Interview: Ken Ofori-Atta
What are the challenges to reducing the deficit?
KEN OFORI-ATTA: When it comes to rebalancing the budget, the initial challenge we faced was related to statutory transfers. There were also issues with the wage bill and the debt-to-GDP ratio was very high. The most relevant obstacles are budget rigidities, including the accumulation of arrears. In 2017 the biggest risk has been revenue-related, but we can expect that the revenue projection will be more accurate for 2018 as there is a greater understanding of the fiscal situation and the key revenue drivers.
Incentives aimed at the private sector are expected to eventually yield higher revenues through tax collection. Growing the tax base is one relevant task, but the main focus is on promoting growth and ownership for the private sector. In addition, some of the main infrastructure projects on the horizon will need strong private sector financing in order to not compromise the government’s fiscal flexibility and capability of promoting economic growth.
Some of the government’s initiatives include: One District, One Factory; Planting for Food and Jobs, which is expected to generate more than 700,000 jobs; and Nation Builders Corps to provide young Ghanaian graduates with employment. All of these are aimed at the country becoming self-sufficient in terms of food production, as well as export oriented. These are critical to having an inclusive economy, and require the government as a partner that can live up to its targets when it comes to economic stability, since this ultimately has an impact on all industries, and defines private sector expectations as well as decisions regarding investment.
How has the technical assistance agreement with the IMF impacted revenues and expenditure?
OFORI-ATTA: The IMF is a partner for implementing the needed fiscal reforms. Reducing financial sector-related risk is another common focus area, while the implementation of fiscal targets and fiscal rules are also part of the intersection of government policies and IMF recommendations.
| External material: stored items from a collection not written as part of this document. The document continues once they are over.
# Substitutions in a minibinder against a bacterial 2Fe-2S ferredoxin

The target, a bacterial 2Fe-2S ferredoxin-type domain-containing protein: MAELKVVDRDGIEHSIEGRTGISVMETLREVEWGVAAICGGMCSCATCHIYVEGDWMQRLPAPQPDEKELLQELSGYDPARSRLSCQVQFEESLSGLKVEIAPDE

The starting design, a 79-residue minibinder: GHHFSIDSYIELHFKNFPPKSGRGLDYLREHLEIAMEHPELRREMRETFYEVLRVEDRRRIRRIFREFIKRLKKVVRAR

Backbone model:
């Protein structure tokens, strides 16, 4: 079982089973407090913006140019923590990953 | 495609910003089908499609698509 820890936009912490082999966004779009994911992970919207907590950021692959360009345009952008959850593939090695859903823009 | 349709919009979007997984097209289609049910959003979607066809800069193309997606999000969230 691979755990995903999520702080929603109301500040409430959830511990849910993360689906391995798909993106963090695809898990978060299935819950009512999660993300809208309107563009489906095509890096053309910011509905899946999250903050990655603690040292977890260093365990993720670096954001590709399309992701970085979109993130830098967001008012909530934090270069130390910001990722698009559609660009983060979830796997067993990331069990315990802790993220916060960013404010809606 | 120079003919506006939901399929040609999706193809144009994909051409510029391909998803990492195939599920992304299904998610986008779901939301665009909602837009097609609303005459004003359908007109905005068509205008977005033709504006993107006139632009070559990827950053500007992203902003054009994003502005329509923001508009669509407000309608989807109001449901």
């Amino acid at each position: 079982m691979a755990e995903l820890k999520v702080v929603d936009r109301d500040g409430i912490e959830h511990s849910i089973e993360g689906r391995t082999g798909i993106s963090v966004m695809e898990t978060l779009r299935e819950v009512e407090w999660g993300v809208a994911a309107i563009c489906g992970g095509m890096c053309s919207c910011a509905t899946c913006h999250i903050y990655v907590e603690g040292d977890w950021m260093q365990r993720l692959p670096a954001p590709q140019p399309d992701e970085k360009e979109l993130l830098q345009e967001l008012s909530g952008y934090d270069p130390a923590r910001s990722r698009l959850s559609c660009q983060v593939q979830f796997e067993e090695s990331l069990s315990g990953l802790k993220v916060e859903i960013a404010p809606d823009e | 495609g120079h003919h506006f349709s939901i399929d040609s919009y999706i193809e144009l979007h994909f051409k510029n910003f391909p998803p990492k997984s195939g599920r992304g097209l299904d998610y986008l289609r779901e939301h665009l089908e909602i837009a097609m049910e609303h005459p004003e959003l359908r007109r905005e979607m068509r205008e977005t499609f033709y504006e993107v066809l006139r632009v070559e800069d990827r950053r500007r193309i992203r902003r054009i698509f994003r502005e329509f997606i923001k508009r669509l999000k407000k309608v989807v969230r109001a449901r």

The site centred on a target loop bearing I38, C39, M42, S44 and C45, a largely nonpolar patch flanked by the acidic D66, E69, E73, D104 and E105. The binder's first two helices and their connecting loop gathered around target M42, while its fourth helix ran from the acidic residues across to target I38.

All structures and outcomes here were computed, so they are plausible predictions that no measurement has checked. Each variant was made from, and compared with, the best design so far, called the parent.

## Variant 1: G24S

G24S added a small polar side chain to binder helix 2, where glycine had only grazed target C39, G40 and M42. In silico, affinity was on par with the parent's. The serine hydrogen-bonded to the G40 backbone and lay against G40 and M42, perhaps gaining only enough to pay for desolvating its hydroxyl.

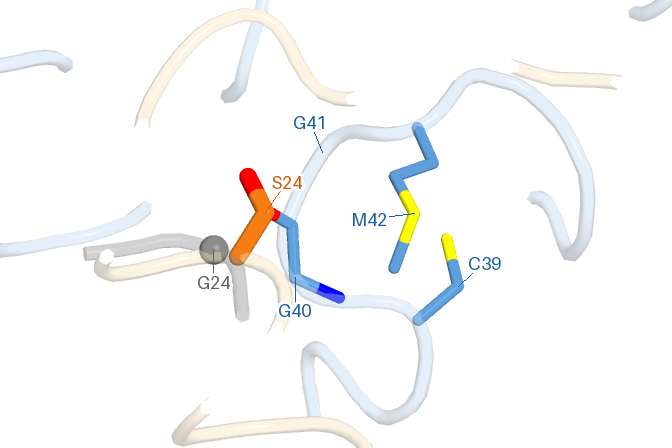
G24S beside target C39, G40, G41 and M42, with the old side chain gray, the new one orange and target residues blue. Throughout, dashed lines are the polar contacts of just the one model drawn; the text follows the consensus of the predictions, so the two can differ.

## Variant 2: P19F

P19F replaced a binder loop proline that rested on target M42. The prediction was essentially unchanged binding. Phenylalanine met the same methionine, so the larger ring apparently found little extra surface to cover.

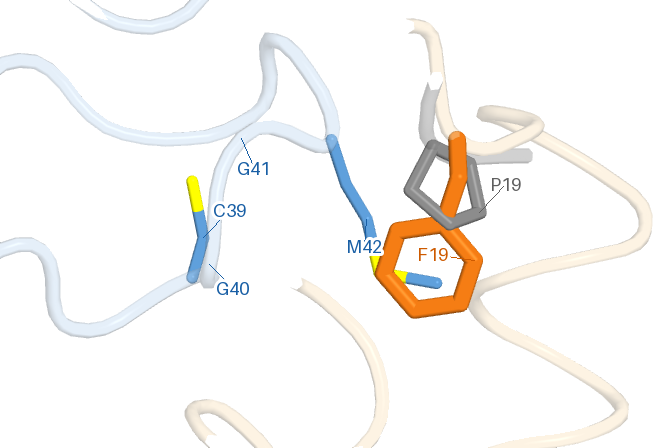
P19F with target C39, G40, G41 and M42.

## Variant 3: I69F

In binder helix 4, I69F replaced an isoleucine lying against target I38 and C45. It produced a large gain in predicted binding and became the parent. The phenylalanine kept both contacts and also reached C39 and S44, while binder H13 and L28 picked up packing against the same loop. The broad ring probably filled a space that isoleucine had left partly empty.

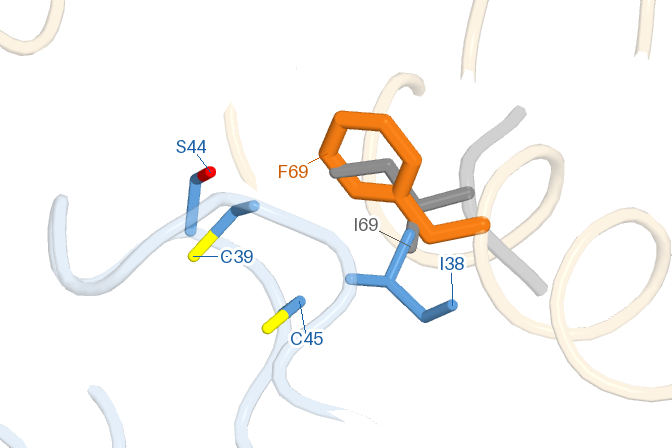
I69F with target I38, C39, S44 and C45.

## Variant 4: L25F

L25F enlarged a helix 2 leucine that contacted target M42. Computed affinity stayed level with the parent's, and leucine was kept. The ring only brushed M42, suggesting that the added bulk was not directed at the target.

We are already seeing results. The downwards trends of inflation and interest rates have resulted in renewed confidence in the ability of the economy to sustain long-term growth in a fiscally responsible way. The fiscal deficit target has been reviewed to 6.3% of GDP in the mid-year budget for the end of 2017, and 4.5% for the end of 2018. As a result of prudent policies, we have witnessed macroeconomic indicators move in the right direction.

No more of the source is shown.